Task: The answer should consist of each line from the data below that includes "METSAIWIFGVLIHDKEKEDGCVQKILVRYADSIKTRLDLFNVEHWEGHPHGLLLIQVIGSEEEMDLFEKEIYMIEGVEIQHMMFEP".

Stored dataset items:

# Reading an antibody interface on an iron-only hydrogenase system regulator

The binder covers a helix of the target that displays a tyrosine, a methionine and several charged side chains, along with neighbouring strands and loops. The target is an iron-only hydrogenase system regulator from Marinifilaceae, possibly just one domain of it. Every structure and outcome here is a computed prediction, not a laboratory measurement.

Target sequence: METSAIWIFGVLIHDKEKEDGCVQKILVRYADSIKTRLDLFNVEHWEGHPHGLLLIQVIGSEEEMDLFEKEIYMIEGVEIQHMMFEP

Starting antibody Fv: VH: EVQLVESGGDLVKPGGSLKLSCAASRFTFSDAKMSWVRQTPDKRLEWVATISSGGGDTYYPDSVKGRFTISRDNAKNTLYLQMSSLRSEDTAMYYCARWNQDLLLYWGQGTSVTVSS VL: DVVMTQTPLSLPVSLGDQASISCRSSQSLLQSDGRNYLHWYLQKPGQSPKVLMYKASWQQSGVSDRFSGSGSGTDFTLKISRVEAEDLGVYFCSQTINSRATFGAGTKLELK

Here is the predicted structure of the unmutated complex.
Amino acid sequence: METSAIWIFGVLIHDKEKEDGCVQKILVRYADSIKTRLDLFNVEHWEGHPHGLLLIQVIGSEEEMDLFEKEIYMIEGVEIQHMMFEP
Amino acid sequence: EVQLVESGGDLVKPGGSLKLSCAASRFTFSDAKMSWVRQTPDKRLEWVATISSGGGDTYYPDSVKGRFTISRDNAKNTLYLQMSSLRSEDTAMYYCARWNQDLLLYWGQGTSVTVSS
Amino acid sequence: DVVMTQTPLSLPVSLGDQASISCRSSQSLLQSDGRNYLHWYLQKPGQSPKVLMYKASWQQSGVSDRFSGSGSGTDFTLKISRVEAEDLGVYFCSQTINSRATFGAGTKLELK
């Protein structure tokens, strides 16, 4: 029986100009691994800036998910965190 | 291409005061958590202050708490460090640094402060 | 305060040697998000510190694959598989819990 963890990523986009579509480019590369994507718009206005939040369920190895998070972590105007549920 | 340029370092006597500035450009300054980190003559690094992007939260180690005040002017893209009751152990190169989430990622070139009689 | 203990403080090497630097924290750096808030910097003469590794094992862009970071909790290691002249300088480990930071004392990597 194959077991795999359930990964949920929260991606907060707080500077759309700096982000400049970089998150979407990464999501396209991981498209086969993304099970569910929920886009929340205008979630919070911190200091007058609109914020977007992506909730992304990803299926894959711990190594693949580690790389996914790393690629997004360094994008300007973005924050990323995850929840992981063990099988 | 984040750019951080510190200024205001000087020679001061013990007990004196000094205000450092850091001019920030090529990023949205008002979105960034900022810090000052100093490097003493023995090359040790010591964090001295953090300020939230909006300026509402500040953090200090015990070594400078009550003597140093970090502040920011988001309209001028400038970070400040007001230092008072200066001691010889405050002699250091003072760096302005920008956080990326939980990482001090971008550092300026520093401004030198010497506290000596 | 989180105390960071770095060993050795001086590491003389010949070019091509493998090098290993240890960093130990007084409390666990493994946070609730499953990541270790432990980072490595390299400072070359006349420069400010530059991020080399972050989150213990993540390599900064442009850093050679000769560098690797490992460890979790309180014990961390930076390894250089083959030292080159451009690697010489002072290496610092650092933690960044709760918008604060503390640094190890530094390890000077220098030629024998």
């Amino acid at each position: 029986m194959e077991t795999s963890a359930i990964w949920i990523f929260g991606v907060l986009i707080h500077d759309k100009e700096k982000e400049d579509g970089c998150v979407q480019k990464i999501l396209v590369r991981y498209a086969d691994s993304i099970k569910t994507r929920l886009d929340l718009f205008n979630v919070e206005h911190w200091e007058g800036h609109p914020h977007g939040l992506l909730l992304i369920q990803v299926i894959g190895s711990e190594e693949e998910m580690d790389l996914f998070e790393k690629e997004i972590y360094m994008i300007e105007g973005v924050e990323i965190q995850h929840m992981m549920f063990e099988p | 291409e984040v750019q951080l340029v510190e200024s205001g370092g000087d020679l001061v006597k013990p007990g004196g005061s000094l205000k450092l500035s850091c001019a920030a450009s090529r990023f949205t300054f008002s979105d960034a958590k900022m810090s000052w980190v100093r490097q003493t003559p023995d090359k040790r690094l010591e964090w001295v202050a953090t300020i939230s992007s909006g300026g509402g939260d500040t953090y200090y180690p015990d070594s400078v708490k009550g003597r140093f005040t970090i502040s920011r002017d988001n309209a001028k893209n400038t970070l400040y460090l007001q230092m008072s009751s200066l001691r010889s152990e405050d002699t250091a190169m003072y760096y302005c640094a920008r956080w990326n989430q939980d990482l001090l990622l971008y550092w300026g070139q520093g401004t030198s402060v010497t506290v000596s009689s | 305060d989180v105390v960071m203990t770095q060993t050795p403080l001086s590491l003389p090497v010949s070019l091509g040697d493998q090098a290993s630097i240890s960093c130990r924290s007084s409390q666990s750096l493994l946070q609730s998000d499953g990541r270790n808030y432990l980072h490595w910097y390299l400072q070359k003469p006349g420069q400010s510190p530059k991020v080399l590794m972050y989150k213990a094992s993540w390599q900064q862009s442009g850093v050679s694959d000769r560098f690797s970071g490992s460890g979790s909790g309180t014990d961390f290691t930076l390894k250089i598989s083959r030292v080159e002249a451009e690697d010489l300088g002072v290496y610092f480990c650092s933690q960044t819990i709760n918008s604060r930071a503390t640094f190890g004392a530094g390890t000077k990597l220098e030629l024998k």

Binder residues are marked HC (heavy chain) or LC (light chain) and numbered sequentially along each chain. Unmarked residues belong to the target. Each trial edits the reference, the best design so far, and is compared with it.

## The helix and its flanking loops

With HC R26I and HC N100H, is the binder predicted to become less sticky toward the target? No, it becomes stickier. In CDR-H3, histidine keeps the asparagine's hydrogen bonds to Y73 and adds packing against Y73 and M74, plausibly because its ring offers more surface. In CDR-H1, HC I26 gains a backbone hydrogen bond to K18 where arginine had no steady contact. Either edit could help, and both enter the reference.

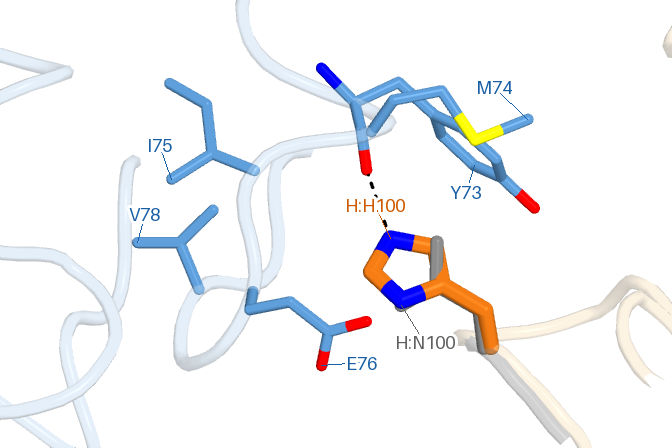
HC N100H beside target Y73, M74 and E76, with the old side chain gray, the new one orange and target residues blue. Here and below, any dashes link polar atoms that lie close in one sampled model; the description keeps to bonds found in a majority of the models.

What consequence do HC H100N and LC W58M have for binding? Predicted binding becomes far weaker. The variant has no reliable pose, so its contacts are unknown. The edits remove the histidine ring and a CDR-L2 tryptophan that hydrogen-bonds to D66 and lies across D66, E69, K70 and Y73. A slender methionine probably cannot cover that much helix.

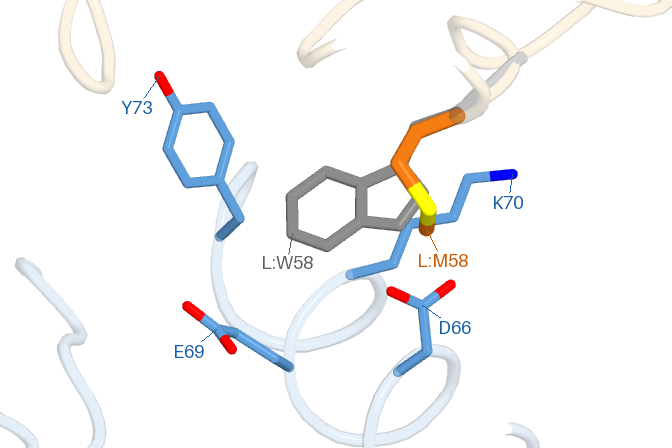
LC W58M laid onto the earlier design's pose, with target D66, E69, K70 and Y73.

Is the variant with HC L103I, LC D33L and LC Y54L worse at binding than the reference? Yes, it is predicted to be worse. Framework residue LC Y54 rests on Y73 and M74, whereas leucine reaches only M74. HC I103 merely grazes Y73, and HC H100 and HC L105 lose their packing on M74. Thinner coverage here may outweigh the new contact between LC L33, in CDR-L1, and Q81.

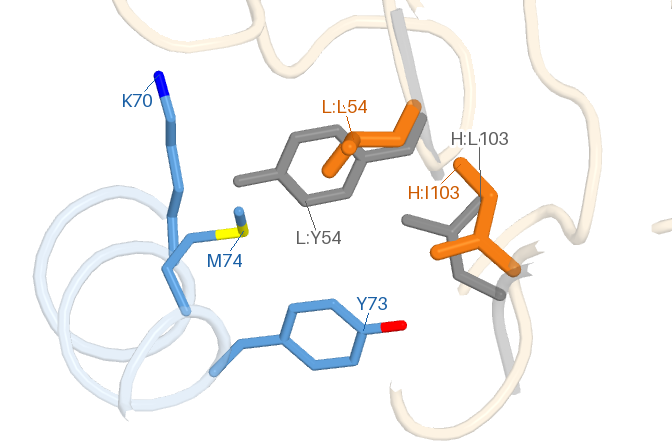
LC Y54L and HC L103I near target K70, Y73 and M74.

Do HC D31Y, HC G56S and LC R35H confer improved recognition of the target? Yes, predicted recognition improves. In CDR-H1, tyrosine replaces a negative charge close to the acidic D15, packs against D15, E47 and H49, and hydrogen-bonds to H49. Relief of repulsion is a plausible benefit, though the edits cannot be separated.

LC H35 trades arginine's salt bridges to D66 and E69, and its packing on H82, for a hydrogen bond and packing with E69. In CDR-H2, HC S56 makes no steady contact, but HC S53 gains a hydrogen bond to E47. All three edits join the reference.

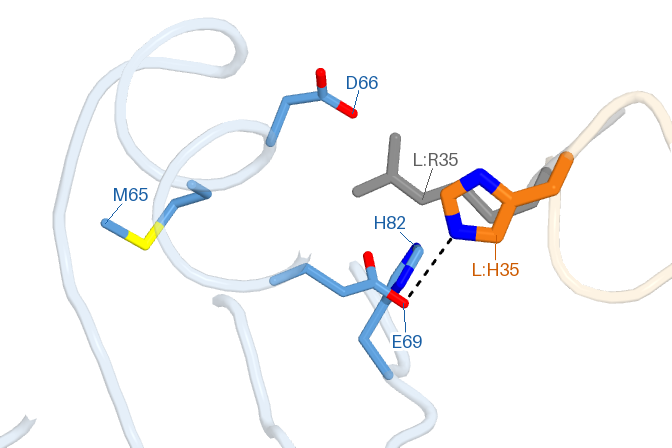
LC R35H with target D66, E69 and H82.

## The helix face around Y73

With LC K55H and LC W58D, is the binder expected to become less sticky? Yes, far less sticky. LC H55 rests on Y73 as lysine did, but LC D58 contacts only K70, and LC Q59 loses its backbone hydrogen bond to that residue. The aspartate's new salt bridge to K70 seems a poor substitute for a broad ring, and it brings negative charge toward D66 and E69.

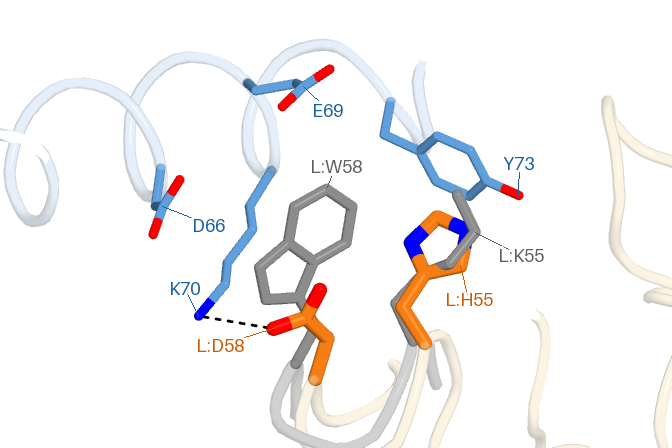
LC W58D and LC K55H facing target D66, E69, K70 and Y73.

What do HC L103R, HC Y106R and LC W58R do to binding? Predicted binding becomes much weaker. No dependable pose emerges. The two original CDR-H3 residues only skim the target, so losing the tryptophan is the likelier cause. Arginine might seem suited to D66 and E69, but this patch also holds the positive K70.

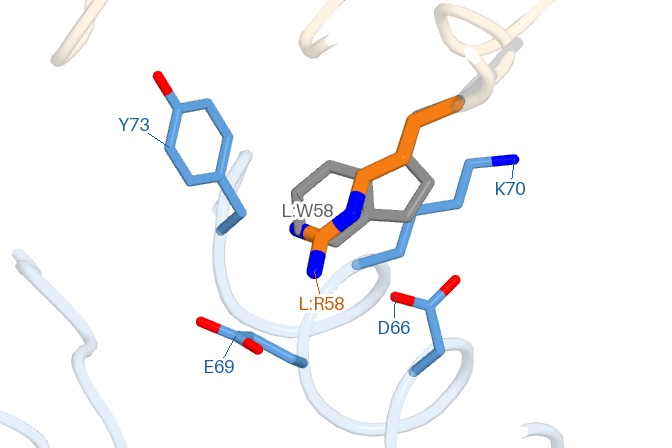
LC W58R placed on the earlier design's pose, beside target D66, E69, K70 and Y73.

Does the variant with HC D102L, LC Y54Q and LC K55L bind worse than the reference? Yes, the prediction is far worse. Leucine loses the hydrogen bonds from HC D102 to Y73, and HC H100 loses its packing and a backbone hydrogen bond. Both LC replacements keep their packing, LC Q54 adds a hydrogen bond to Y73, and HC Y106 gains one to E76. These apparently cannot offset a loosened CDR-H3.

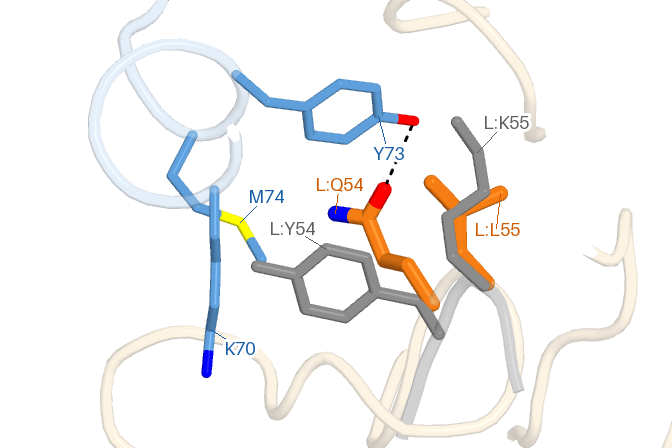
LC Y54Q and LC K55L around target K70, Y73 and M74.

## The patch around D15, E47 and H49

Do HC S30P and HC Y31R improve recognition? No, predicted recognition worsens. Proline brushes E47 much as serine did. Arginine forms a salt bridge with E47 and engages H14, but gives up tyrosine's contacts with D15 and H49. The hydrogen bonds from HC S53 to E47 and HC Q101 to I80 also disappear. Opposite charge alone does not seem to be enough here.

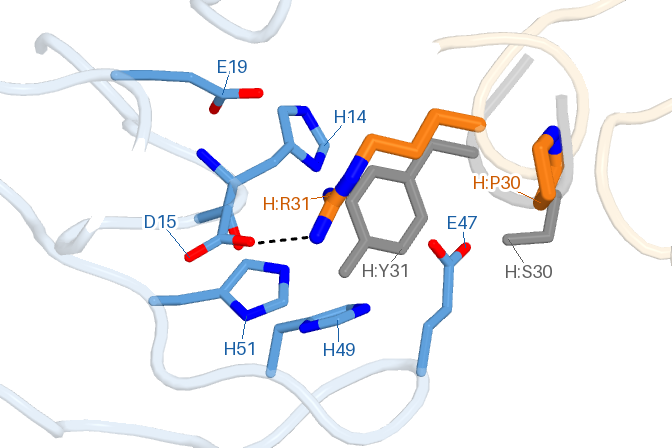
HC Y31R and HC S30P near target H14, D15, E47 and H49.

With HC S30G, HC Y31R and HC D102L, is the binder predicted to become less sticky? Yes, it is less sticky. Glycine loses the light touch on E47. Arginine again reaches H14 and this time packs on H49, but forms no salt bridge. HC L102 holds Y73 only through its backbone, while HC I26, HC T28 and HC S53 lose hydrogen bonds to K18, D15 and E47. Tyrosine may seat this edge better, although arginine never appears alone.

Solved exercise:
Target sequence: METSAIWIFGVLIHDKEKEDGCVQKILVRYADSIKTRLDLFNVEHWEGHPHGLLLIQVIGSEEEMDLFEKEIYMIEGVEIQHMMFEP
Amino acid sequence: METSAIWIFGVLIHDKEKEDGCVQKILVRYADSIKTRLDLFNVEHWEGHPHGLLLIQVIGSEEEMDLFEKEIYMIEGVEIQHMMFEP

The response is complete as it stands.